Additionally, Ilya, I urge you to compare apples to apples. If you are going to include incarceration and execution rates as part of "health care" statistics for Cuba, then you have to do the same for the U.S.
The U.S. has the highest rate of incarceration in the world. Ilya says you had a 5.6% chance of being incarerated "at the start of Castro's regime" - 40 years ago!
In contrast, if you are an African American male in his twenties, you have a 10% chance of being incarcerated in the U.S. - today!
The U.S. has worse health care outcomes than Cuba on every objective measure(longevity, infant mortality, etc.).
If you add in the fact that, today, we incarcerate more of our population than Cuba does, then by Ilya's reasoning, the U.S. fares even worse in comparison with Cuba.
Overall, my point is that it's totally irrelevant to include incarceration and execution rates in a "health care" statistic. But if you insist on using that methodology, you should apply it to all countries, as they incarcerate people today - not 40 years ago.
What's holding you back? Are federal agents at the door?
Unless your speech involves plotting an actual crime (as to distinguish from the types of "think-crimes" for which Castro's opponents were imprisoned), I'll go out on a limb here and tell you that you won't be imprisoned for it.
I'm speaking of "tyranny" here on a sliding scale (all the way from taxation to punishment of "political crimes"), in the spirit of Professor de la Paz:
There is no worse tyranny than to force a man to pay for what he does not want merely because you think it would be good for him.
The collapse of all of the Soviet Union's client states in Eastern Europe in 1989 followed by the collapse of the USSR itself two and a half years later. Heck, even the economic reforms (if not followed by any meaningful political freedom) in China demonstrates that completely isolating a regime is the wrong way to get it to change.
When Castro came to power in Cuba, the country was the most economically advanced and fastest developing in the region.
While you may think that a Kleptocracy is a nice way to run a society, one where the Mafia (not figuratively or even behind the scenes but literally) controls the reins of power and is operating freely, I hardly consider that the basis of a "economically advanced" society. By the time of the revolution, Meyer Lansky practically ran the country.

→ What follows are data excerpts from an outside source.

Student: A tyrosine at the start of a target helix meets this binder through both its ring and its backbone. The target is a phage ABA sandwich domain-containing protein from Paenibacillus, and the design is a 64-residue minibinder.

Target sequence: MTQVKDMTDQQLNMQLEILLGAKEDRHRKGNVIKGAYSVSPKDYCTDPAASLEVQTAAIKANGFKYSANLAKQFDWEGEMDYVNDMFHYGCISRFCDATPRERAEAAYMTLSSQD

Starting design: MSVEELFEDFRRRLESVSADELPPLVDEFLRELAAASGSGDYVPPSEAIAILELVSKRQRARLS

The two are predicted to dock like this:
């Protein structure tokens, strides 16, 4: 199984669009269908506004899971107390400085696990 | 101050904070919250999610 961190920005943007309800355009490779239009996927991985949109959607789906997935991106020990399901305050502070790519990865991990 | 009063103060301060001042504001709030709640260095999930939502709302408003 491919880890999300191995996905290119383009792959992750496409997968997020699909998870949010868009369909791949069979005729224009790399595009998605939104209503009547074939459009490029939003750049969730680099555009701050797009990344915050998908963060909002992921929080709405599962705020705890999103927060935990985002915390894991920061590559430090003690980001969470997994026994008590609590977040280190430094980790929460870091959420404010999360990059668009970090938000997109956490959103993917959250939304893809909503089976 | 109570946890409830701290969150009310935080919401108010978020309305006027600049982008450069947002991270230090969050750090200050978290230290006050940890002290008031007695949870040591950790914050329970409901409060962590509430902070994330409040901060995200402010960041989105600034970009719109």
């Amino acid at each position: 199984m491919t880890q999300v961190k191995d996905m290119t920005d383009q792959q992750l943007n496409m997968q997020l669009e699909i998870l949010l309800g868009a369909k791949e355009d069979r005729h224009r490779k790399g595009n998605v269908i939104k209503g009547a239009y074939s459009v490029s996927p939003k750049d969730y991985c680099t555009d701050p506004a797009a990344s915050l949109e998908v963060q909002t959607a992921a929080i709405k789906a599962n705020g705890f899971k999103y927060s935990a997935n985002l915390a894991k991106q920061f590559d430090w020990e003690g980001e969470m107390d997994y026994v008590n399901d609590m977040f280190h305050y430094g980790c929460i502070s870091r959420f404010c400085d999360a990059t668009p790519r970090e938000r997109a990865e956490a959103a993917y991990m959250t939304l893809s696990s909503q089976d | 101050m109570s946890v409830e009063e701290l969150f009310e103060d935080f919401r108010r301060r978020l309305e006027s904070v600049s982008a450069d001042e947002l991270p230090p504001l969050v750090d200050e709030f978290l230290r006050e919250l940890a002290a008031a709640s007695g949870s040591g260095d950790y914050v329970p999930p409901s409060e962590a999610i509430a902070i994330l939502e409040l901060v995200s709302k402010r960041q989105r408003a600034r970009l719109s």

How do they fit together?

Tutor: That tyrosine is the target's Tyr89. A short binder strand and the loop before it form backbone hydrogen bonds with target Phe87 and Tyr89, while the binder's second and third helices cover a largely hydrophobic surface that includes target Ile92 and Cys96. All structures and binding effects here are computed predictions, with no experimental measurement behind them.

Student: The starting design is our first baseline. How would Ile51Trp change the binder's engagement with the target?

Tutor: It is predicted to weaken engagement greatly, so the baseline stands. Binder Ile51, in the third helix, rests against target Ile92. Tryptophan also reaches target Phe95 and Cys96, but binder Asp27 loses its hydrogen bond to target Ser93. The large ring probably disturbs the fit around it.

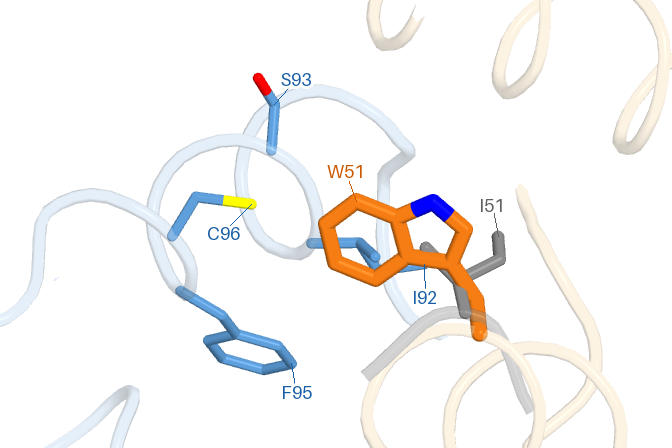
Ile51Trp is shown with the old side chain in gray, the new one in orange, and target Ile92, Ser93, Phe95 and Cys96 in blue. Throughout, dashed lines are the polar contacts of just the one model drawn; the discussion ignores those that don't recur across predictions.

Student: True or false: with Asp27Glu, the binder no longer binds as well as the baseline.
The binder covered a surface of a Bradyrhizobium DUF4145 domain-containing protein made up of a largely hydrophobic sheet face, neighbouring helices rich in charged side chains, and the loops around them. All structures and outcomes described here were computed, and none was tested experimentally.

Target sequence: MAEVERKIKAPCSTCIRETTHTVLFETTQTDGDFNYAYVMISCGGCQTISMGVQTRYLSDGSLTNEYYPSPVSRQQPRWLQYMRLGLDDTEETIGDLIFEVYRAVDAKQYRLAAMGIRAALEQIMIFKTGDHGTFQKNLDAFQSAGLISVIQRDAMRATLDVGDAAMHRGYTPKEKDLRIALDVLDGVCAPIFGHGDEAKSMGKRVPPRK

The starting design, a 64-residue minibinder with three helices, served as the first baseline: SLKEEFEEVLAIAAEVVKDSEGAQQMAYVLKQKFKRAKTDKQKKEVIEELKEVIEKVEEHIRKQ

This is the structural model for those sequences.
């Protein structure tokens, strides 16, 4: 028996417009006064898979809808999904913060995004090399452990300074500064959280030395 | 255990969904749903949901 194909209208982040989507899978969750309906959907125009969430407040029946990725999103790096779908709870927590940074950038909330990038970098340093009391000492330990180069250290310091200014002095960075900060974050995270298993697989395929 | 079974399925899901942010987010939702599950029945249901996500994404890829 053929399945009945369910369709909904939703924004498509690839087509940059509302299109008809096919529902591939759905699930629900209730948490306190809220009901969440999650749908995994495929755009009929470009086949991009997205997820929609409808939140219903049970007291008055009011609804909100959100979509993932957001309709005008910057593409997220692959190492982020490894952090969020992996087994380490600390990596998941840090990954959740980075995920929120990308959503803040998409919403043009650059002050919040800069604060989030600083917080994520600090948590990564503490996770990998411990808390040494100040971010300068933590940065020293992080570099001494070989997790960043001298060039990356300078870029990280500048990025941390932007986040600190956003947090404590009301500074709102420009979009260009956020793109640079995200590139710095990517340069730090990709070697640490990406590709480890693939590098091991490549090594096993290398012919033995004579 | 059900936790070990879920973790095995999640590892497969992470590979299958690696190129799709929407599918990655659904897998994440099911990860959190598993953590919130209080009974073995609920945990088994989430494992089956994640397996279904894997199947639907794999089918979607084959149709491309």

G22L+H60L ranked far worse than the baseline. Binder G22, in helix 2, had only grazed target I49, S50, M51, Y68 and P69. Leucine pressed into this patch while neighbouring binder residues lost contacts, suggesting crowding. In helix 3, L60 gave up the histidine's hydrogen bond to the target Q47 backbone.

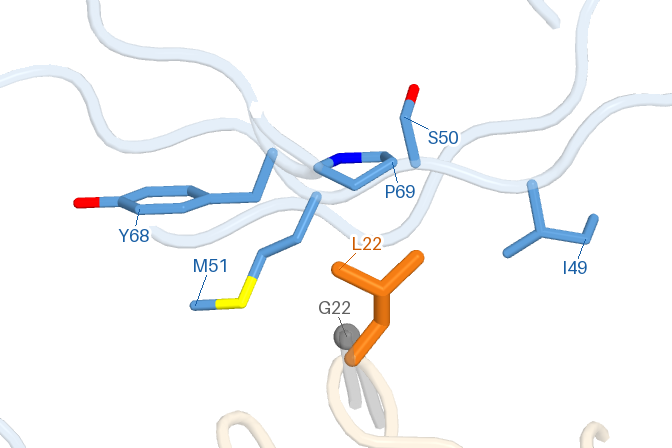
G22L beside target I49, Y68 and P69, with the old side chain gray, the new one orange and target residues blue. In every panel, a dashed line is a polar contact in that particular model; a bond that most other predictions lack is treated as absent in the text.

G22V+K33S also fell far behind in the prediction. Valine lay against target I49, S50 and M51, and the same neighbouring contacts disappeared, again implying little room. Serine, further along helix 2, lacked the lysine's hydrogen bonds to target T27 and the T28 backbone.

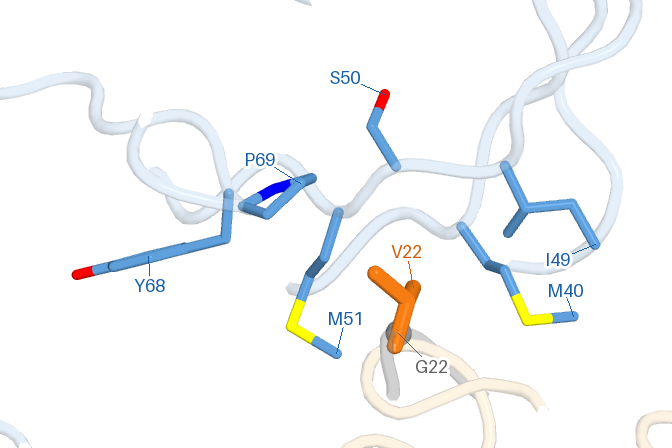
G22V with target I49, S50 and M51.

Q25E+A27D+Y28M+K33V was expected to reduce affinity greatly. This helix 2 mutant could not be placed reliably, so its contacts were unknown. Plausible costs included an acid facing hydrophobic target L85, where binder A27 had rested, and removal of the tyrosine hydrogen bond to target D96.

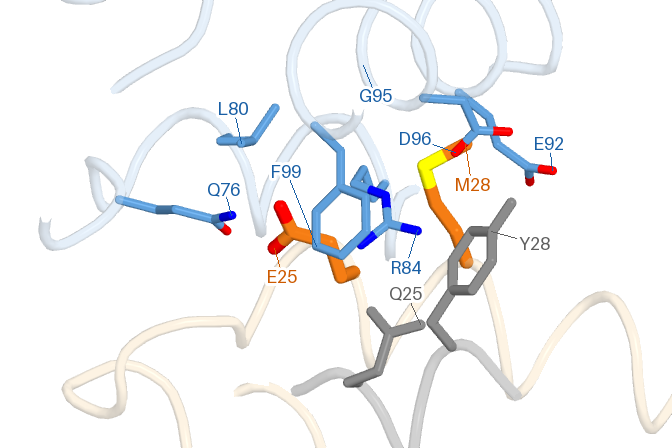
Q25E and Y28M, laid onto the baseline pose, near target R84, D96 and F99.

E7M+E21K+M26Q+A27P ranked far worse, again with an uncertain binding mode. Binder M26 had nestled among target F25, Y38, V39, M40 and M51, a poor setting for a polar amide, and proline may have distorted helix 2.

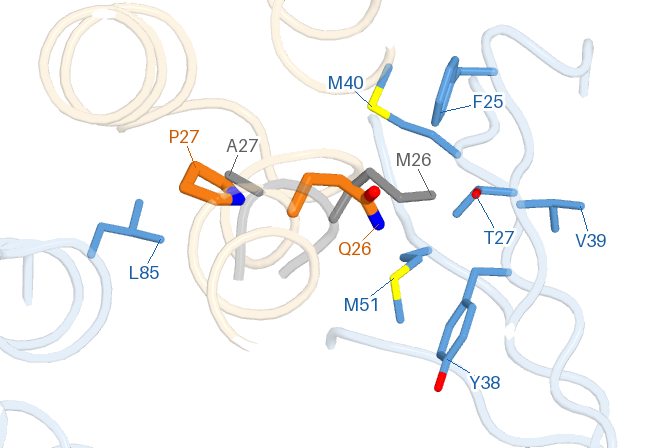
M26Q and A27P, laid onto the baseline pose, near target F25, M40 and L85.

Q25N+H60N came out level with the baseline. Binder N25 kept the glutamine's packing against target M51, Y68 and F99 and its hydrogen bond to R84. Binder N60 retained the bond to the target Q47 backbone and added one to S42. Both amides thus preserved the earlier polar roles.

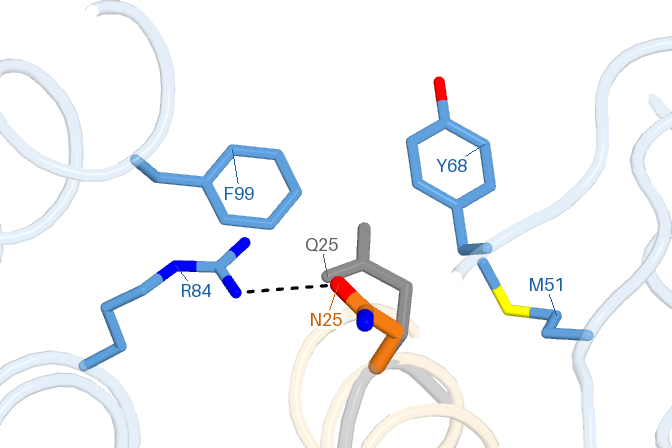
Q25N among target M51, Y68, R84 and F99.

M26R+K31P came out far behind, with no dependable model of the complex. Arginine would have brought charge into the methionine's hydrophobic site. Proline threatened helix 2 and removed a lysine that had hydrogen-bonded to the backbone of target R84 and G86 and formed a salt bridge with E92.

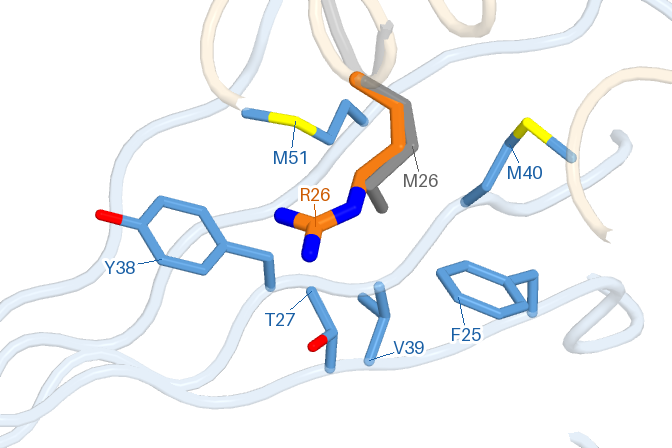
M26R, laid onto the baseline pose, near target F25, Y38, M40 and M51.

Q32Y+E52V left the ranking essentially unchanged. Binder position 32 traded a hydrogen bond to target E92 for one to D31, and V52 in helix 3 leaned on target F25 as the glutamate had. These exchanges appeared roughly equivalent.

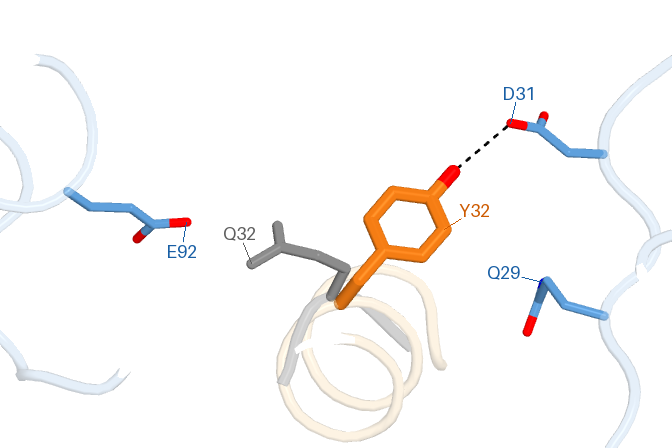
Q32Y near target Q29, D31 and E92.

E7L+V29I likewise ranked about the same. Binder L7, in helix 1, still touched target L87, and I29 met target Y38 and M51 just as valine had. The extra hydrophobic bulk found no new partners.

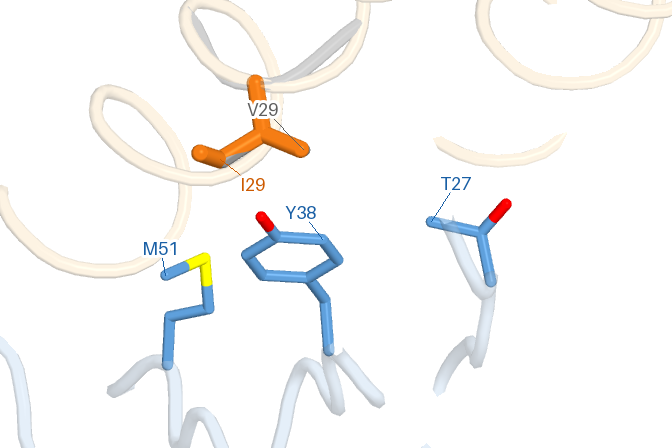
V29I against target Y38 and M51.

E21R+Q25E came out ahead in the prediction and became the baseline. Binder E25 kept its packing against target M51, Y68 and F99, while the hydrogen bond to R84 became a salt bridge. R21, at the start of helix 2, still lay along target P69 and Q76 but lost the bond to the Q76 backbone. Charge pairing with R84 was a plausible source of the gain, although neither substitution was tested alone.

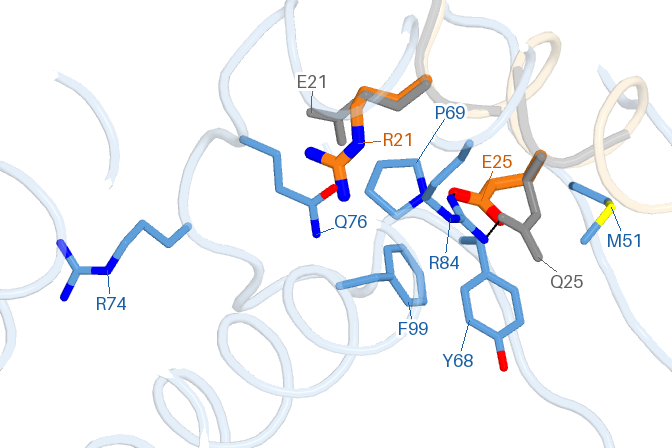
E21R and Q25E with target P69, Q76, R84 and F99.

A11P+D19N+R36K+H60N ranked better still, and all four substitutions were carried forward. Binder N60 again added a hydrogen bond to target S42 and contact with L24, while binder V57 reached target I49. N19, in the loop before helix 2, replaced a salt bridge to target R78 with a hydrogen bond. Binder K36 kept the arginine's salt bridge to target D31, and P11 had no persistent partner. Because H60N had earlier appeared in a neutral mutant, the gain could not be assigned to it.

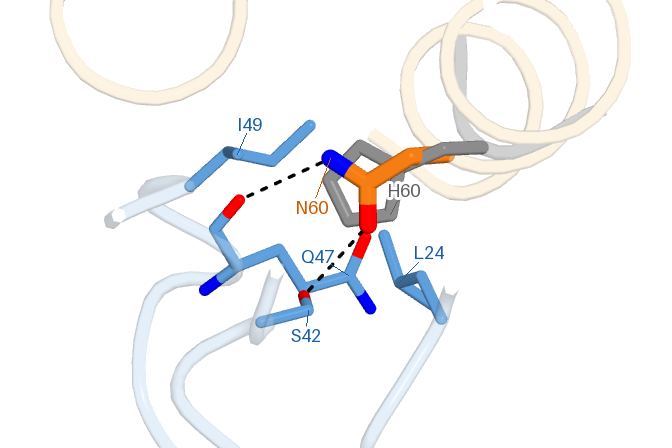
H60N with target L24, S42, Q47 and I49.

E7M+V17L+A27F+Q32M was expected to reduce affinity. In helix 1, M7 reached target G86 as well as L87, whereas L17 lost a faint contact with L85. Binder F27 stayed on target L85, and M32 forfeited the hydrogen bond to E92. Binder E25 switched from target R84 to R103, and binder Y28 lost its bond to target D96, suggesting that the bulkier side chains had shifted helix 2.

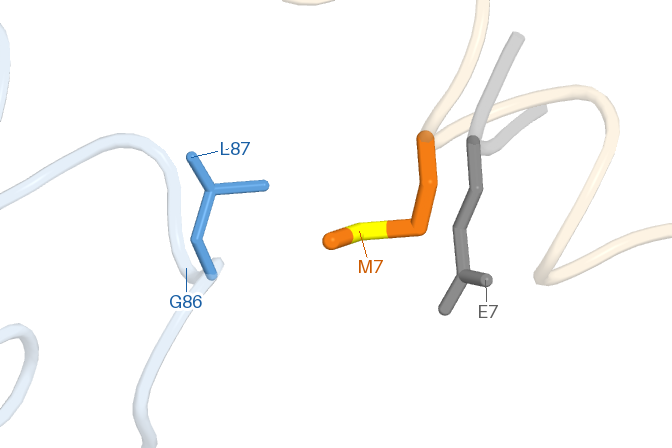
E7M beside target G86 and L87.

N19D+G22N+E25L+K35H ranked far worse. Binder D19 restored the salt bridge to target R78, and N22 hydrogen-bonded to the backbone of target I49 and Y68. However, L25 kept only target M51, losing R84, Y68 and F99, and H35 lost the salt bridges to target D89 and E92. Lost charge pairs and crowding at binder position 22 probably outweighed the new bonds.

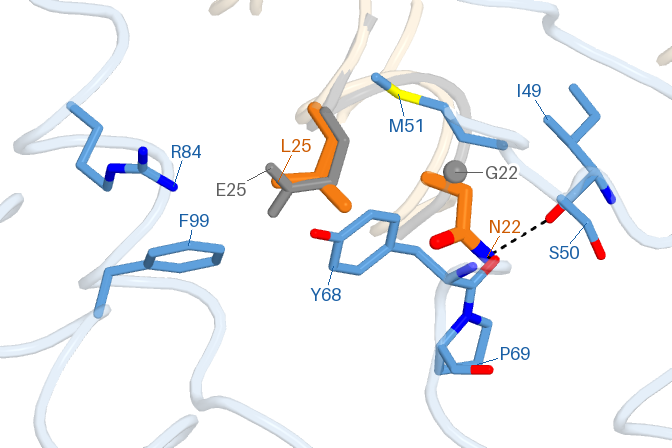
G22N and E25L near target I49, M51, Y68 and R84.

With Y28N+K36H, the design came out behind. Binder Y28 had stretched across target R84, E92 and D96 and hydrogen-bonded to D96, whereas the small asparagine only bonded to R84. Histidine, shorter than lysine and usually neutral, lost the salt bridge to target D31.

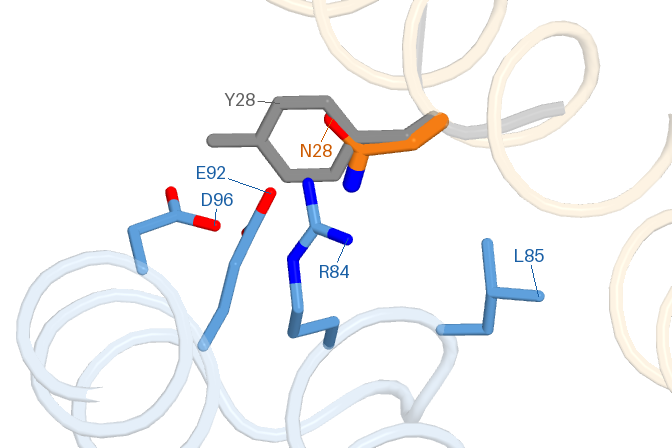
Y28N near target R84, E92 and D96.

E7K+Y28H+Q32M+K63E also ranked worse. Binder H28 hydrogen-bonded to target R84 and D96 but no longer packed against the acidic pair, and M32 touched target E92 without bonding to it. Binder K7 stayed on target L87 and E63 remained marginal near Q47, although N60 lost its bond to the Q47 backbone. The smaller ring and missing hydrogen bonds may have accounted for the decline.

Having seen a significant number of recent Chinese immigrants with HPV-related diseases, I am inclined to doubt the accuracy of this old (1960's) claim. In fact, I doubted its accuracy then. I doubt the accuracy of any vital statistics from closed societies.
http://www.popline.org/docs/0484/004644.html
Google Mao tse tung and "venereal disease"
It's astonishing to me that people who would scream "liar" if Bush said that it was sunny outside will take at face value statements made by an authoritarian government with no independent press or other check on its credibility.
Certainly brave of you to speak against our leaders in this "brutal regime".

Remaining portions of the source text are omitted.